======== Information supplied

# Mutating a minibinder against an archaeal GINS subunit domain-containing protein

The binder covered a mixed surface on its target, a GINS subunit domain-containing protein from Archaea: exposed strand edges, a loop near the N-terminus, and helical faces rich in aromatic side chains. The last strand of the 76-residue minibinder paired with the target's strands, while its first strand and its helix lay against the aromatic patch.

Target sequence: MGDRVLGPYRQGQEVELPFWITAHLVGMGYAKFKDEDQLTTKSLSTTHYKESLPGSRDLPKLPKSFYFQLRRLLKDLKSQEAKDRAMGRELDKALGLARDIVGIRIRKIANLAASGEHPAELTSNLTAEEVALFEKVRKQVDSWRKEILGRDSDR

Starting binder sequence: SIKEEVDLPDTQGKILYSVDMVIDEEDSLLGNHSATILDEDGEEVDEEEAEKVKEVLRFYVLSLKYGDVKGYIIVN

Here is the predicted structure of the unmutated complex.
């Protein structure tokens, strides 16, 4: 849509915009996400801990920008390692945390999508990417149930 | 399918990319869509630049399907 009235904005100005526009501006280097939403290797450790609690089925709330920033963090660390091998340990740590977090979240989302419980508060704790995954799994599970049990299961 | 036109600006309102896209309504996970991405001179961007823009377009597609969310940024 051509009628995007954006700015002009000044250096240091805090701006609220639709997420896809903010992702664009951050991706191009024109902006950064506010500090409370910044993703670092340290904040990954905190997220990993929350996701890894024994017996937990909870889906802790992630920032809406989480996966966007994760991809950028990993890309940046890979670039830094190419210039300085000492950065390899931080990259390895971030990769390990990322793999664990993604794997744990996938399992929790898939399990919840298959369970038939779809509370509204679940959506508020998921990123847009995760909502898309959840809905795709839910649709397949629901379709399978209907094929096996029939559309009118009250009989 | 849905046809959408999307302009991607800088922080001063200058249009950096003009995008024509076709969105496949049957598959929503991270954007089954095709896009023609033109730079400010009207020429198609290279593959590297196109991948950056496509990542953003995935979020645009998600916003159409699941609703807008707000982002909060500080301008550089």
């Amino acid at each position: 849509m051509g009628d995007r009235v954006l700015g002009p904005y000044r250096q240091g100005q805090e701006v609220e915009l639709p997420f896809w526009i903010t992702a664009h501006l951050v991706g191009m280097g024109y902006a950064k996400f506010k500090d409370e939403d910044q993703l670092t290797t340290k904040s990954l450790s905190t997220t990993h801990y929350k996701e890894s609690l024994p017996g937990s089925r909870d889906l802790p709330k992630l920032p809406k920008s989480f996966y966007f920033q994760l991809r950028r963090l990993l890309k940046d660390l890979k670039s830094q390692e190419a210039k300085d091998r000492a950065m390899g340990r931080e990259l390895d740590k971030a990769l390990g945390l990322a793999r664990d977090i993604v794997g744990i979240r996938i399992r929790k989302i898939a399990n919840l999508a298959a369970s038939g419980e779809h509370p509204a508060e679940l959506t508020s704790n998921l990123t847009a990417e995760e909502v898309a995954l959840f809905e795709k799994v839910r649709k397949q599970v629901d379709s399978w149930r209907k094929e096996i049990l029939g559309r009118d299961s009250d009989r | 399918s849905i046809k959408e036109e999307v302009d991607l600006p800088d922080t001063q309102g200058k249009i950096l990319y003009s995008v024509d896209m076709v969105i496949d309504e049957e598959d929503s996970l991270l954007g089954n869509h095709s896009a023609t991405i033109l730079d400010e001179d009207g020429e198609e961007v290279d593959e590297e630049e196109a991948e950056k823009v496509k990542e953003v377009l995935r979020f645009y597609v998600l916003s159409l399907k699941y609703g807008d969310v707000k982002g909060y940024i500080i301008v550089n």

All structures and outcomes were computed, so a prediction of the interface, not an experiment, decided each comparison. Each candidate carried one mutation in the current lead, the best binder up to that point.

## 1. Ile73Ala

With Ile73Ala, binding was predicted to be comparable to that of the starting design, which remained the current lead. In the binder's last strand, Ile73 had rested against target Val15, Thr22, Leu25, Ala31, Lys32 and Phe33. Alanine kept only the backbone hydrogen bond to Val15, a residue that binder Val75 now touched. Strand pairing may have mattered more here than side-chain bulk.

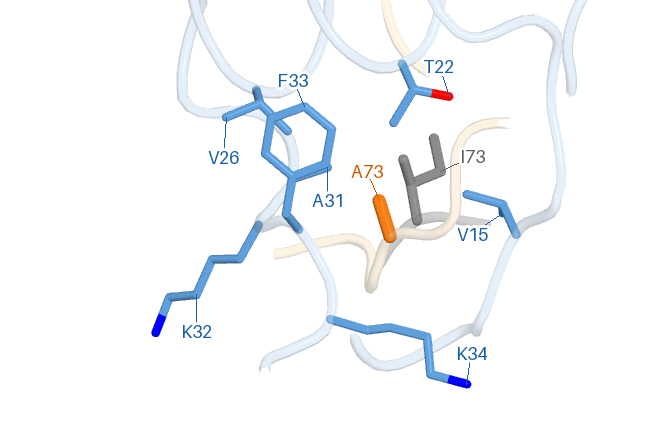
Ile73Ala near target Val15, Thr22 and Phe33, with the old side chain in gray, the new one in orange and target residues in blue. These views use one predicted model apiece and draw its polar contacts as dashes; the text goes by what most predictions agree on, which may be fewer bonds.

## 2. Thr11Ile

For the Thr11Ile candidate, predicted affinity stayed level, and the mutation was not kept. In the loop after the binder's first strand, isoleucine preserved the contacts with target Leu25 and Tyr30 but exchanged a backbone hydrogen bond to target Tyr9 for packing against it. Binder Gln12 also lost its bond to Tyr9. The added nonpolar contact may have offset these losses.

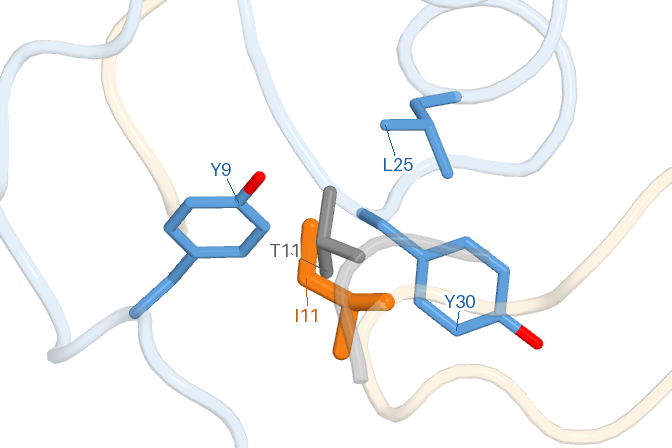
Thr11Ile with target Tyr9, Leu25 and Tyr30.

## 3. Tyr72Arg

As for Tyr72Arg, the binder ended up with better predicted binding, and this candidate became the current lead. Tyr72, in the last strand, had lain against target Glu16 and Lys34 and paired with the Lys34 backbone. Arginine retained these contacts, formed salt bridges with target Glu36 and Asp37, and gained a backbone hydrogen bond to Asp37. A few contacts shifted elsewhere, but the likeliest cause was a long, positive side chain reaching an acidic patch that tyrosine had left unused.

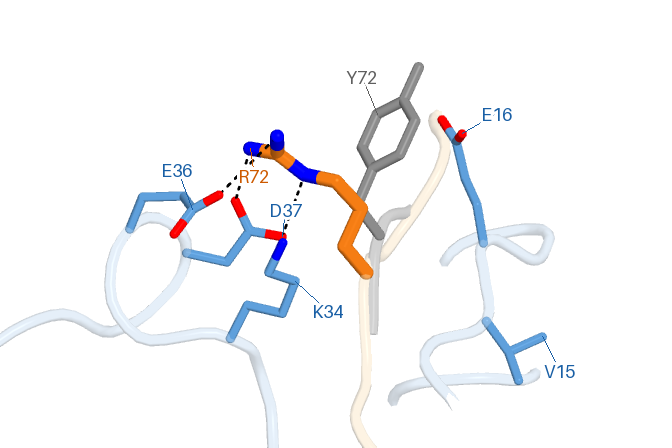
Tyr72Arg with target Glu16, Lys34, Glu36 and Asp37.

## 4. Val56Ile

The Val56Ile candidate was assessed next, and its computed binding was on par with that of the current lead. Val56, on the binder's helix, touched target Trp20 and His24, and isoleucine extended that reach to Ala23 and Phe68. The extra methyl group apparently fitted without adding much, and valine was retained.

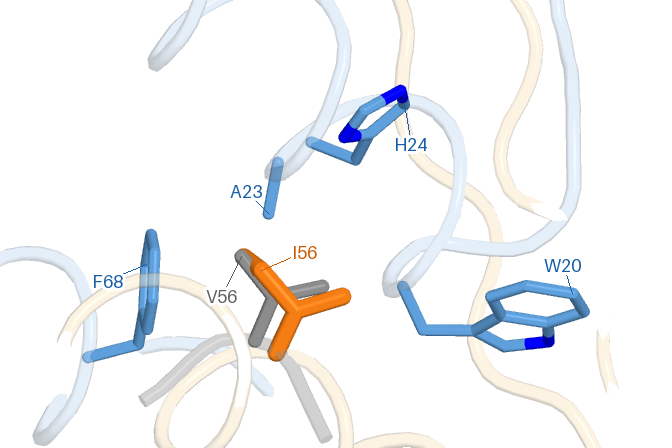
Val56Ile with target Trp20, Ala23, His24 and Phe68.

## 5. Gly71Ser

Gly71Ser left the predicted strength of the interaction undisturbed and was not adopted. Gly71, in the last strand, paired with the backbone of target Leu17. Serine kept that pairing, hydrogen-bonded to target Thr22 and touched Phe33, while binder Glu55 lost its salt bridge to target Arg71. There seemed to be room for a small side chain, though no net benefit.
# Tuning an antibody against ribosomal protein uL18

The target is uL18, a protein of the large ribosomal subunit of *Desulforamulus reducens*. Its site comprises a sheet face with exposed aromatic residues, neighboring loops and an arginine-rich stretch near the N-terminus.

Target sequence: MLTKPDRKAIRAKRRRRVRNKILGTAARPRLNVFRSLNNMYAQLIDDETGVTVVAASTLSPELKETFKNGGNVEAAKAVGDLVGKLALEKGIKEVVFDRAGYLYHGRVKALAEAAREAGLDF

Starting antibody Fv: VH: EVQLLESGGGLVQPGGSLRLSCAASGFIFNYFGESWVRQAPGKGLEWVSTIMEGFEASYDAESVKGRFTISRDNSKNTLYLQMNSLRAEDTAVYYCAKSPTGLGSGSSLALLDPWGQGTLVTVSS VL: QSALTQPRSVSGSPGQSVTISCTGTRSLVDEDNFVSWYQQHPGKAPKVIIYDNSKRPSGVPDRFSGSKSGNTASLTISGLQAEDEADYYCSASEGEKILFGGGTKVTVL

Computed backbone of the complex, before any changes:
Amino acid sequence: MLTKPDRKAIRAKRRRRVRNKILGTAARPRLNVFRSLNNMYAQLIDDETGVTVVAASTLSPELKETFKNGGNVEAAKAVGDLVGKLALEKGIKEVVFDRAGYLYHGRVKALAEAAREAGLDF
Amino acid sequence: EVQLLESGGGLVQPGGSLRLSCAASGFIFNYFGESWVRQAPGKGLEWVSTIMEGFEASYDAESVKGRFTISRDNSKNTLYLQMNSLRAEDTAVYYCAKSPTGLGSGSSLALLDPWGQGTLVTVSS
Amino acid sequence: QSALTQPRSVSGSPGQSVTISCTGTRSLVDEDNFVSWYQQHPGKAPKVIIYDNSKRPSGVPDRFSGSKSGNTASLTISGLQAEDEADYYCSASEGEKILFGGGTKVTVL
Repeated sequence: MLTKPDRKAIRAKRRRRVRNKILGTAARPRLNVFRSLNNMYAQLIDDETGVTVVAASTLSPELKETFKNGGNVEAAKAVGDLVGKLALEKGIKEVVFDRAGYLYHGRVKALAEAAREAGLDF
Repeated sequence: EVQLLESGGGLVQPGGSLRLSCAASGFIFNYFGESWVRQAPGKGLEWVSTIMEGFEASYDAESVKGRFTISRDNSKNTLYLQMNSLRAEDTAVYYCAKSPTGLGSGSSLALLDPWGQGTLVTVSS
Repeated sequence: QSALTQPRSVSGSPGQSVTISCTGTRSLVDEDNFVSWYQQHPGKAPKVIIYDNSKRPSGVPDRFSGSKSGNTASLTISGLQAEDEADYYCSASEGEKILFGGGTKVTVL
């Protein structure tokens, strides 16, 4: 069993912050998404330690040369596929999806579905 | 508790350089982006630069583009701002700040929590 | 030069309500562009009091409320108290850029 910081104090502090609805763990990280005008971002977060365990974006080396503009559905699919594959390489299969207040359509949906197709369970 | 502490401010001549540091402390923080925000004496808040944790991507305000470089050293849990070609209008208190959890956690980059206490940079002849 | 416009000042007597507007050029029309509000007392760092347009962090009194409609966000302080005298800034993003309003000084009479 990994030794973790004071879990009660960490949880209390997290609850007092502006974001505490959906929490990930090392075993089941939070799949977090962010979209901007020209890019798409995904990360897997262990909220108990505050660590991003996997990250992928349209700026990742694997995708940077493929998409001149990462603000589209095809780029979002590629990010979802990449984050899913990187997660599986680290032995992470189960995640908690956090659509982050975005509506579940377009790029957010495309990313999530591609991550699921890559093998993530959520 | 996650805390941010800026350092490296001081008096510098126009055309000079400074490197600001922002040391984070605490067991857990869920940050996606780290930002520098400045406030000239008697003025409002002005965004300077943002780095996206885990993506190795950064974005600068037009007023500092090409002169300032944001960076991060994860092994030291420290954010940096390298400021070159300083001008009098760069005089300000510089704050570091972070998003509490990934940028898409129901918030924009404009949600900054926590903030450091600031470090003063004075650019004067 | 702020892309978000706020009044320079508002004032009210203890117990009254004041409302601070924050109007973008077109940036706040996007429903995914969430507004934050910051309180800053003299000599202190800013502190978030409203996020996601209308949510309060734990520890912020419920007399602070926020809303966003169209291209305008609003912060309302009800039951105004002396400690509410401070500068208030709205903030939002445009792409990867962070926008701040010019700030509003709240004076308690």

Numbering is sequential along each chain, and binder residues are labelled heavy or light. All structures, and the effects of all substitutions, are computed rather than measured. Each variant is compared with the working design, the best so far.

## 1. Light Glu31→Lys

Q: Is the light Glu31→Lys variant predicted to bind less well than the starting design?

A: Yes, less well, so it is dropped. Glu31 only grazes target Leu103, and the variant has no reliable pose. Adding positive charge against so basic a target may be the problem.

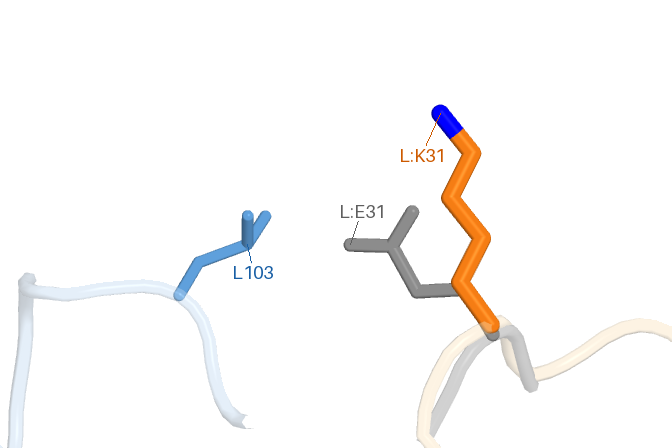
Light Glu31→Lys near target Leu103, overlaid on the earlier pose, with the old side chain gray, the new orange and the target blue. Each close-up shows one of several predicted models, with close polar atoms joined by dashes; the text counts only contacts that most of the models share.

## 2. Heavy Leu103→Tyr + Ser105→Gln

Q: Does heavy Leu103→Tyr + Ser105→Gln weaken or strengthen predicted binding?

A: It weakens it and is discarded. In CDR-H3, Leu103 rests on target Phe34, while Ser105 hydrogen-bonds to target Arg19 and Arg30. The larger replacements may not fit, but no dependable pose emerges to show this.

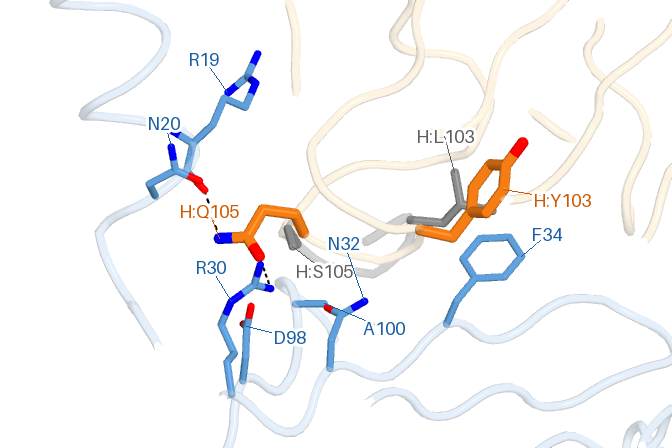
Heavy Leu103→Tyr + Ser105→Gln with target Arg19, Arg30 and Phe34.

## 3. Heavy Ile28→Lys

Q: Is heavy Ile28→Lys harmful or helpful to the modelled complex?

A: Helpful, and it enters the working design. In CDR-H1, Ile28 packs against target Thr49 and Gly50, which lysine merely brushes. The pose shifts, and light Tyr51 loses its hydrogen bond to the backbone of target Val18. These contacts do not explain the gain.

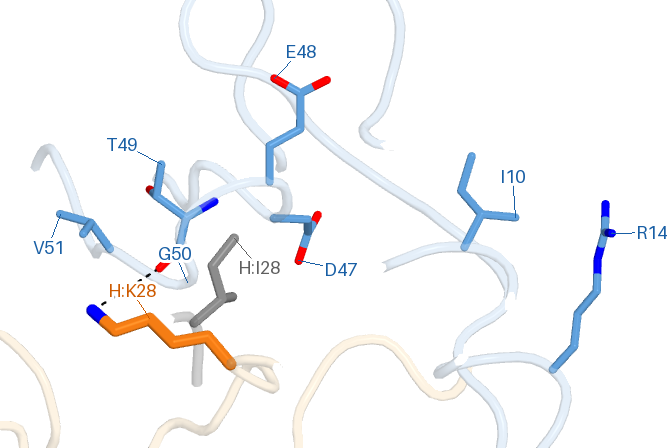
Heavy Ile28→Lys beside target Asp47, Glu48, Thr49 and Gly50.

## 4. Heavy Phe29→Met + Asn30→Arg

================

# Exercise goal
If a line of the data contains the word "MLTKPDRKAIRAKRRRRVRNKILGTAARPRLNVFRSLNNMYAQLIDDETGVTVVAASTLSPELKETFKNGGNVEAAKAVGDLVGKLALEKGIKEVVFDRAGYLYHGRVKALAEAAREAGLDF", it counts toward the total; state that total alone.

# Exercise output
3